I still use this IBM PS/2 386 25mhz to M-net and Grex on a daily
basis. It serves the function. In fact, while reading Grex and eathing
lunch today, on this computer, the good computer was burning two CD-Rs.
Of course, I do not know to Grex on the new computer. I don't
know how to set it up, it's still phone connection, and I don't have
any local freinds that will come over and help me with it, taking me
thru the motions.
To each his or her own. Personally, I could not revert to 10 year old hardware, dialup modems and text based applications. When they were state of the art they were so much better than what preceeded them (ie pencil and paper) but by todays standards are down right primitive. You might want to rescue a landfill bound Pentium-133 or thereabouts.

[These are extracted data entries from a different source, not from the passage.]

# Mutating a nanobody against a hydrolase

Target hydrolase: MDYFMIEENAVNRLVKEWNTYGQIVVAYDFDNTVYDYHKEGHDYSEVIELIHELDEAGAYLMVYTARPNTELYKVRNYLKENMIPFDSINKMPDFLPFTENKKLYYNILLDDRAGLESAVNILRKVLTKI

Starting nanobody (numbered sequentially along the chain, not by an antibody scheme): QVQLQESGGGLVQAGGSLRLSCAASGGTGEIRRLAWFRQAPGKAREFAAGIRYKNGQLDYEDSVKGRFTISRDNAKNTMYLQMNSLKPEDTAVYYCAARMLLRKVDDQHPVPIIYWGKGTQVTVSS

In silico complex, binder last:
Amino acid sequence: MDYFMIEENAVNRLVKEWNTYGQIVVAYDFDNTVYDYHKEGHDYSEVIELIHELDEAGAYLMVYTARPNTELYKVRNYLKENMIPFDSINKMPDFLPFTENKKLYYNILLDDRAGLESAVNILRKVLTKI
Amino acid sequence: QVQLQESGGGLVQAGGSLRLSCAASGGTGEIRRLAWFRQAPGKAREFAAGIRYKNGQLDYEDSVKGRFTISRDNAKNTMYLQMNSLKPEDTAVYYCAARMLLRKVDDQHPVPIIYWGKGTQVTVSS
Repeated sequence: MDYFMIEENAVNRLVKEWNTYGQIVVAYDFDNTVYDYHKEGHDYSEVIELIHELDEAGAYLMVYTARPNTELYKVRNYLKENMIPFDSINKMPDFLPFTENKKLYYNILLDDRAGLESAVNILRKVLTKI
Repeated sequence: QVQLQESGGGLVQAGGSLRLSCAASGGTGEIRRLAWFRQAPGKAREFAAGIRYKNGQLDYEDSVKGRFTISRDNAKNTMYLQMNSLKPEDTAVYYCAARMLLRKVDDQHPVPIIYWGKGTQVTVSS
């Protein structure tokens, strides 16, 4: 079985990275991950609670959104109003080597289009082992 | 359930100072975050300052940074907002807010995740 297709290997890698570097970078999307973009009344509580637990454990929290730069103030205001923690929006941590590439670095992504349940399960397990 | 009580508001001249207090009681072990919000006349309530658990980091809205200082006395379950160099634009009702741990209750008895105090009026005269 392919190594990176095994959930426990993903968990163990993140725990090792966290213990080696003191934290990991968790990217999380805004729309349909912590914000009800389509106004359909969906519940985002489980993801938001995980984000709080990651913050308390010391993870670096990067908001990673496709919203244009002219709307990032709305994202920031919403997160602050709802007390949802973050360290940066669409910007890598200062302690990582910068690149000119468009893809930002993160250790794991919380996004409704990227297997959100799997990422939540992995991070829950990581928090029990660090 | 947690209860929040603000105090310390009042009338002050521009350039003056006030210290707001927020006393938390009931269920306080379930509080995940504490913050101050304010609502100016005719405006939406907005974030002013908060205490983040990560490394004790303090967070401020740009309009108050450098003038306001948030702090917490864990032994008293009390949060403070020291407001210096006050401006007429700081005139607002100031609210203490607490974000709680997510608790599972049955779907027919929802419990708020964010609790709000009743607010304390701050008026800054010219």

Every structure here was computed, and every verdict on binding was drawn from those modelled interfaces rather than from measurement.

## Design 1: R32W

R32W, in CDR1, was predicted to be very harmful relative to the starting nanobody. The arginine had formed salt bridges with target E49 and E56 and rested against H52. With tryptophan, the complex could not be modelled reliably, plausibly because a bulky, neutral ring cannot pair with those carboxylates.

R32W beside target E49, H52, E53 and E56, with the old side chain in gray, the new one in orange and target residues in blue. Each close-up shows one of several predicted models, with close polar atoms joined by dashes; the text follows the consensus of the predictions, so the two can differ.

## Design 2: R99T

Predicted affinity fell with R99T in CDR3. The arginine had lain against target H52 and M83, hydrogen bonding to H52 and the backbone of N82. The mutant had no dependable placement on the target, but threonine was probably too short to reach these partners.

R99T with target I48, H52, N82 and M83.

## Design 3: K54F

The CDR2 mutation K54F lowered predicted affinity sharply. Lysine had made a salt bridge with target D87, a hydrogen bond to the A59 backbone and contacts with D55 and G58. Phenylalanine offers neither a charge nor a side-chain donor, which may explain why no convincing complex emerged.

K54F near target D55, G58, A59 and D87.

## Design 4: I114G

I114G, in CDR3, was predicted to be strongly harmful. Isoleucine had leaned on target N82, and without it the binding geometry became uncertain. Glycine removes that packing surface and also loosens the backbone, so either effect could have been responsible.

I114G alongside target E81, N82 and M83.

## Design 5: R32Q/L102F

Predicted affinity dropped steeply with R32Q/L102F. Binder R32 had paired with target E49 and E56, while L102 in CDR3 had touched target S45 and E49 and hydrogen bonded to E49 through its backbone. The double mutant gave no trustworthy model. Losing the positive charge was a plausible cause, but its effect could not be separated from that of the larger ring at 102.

We have in our hostel very different hardware and software: from 486SX(IMB,white construction) to AMD Athlon1.2 and all specter of different software programs(Mandrake8.1,Windows2k,95,98,NT4.0, CorelDraw10,Adobe Photoshop6.0,ACDsee4.0,MSVisualC++5.0). All old machines works with MSDOS and use HIMEM driver. We have no any problems because we use HIMEM. Also u can use very powerfull PTSDOS, russian DOS OS(it is also free) with different external programs. PTSDOS also have FAT16 filesystem. And what about MSDOS? How many it costs? Is that a problem to format hard disk and set active partition? In ukraine all babyes can do that. Can u? Have u ever seen Power quest Partition magic or FDISK?
My home network setup contains the following: 1 486DX2/66 running as firewall/router 1 Mac clone (PPC603e/160) 1 Pentium-100 (currently in flux; destined to be Linux test-bed) 1 Pentium Pro-166 (Win NT) 1 Pentium-133 laptop (Win98) 1 brand-new (just received on Friday) Athlon-950 being set up as a FreeBSD server which will be externally visible (replacing the dedicated server I rent) How much of that do most people consider "obsolete"?

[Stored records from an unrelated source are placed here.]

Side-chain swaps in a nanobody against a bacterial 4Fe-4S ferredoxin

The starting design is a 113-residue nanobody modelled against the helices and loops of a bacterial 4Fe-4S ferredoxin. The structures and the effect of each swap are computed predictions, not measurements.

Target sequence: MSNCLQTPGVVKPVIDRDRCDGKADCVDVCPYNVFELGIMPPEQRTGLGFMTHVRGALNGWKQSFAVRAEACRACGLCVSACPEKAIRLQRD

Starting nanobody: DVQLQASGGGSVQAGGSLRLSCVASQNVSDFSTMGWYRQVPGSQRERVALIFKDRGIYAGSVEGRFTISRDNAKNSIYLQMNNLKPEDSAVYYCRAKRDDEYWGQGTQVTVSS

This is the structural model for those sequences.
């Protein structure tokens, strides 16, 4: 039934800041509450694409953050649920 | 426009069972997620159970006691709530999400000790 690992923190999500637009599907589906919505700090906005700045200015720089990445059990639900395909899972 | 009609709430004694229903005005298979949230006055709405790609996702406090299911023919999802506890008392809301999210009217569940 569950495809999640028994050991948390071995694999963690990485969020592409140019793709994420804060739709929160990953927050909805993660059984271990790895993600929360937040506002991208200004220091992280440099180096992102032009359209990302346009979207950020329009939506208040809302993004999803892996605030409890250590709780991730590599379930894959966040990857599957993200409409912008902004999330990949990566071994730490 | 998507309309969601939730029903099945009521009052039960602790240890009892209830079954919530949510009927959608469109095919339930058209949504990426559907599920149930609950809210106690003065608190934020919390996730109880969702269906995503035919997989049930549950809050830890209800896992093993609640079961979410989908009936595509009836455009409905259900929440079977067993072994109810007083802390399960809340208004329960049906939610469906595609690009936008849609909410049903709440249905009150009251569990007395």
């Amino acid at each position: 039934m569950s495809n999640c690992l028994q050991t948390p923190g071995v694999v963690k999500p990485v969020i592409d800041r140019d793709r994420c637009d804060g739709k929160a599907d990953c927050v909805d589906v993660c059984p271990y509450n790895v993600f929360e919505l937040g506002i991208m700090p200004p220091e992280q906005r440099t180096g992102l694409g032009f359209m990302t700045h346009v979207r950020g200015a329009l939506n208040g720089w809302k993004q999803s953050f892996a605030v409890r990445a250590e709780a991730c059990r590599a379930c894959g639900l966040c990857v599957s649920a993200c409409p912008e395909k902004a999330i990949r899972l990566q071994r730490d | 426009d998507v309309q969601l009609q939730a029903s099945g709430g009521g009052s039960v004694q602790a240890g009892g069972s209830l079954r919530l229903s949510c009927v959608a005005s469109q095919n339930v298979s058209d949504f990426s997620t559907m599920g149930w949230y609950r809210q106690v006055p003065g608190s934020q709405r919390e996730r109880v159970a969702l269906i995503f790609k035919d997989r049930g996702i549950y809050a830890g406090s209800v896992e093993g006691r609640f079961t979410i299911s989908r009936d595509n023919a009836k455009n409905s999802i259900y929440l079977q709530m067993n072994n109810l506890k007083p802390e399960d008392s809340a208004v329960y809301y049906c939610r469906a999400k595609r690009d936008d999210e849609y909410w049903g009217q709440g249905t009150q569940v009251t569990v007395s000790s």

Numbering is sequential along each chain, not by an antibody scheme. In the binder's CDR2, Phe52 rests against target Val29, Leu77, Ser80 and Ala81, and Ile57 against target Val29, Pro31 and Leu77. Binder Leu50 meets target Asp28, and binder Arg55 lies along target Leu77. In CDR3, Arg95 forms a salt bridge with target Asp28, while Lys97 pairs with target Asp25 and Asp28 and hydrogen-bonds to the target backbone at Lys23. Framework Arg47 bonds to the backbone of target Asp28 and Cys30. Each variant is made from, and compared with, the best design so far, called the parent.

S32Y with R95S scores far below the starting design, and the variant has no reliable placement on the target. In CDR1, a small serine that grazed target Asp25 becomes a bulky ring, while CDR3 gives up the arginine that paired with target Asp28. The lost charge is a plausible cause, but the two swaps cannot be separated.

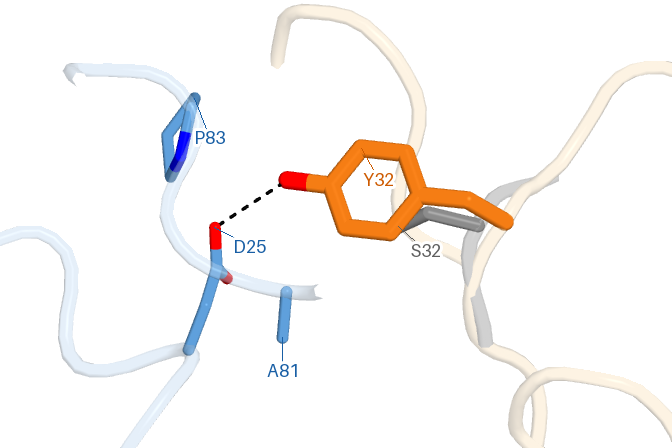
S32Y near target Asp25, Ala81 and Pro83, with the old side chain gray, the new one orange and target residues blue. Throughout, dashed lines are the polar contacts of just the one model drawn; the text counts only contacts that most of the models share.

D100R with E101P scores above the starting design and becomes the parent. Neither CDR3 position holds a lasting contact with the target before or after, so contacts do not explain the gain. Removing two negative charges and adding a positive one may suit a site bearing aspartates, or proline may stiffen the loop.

Where does one find PTSDOS? And at what age do Ukrainian babies learn to type nowadays?
I've got some seriously obsolete hardware at home. As in a DEC
Rainbow. But it'd be pointless to try to upgrade the machine to the point
to which it could actually format its' own floppy disks.
I threw out all my 486 stuff once I had enough Pentium machines for my needs. I don't regret it. I was always having problems with crashes due to things like mis-set memory cache timing on the 486 motherboards, which Pentium boards handle automatically. Getting Pentium hardware running has, for me at least, been a lot less grief.
I have a TRS-80 Model I sitting a few feet away from me. The character generator has a stuck bit, and the monitor needs some refurbishing, but otherwise it seems ok. It has 16kb RAM. Very obsolete.
A TRS-80 just oozes character even if its' generator is broken.
For those on a semi-budget, I was at Property Dispo this morning and noticed a few iMacs being sold "as-is" for $100/ea, no keyboards. Most were labelled "bad CD drive".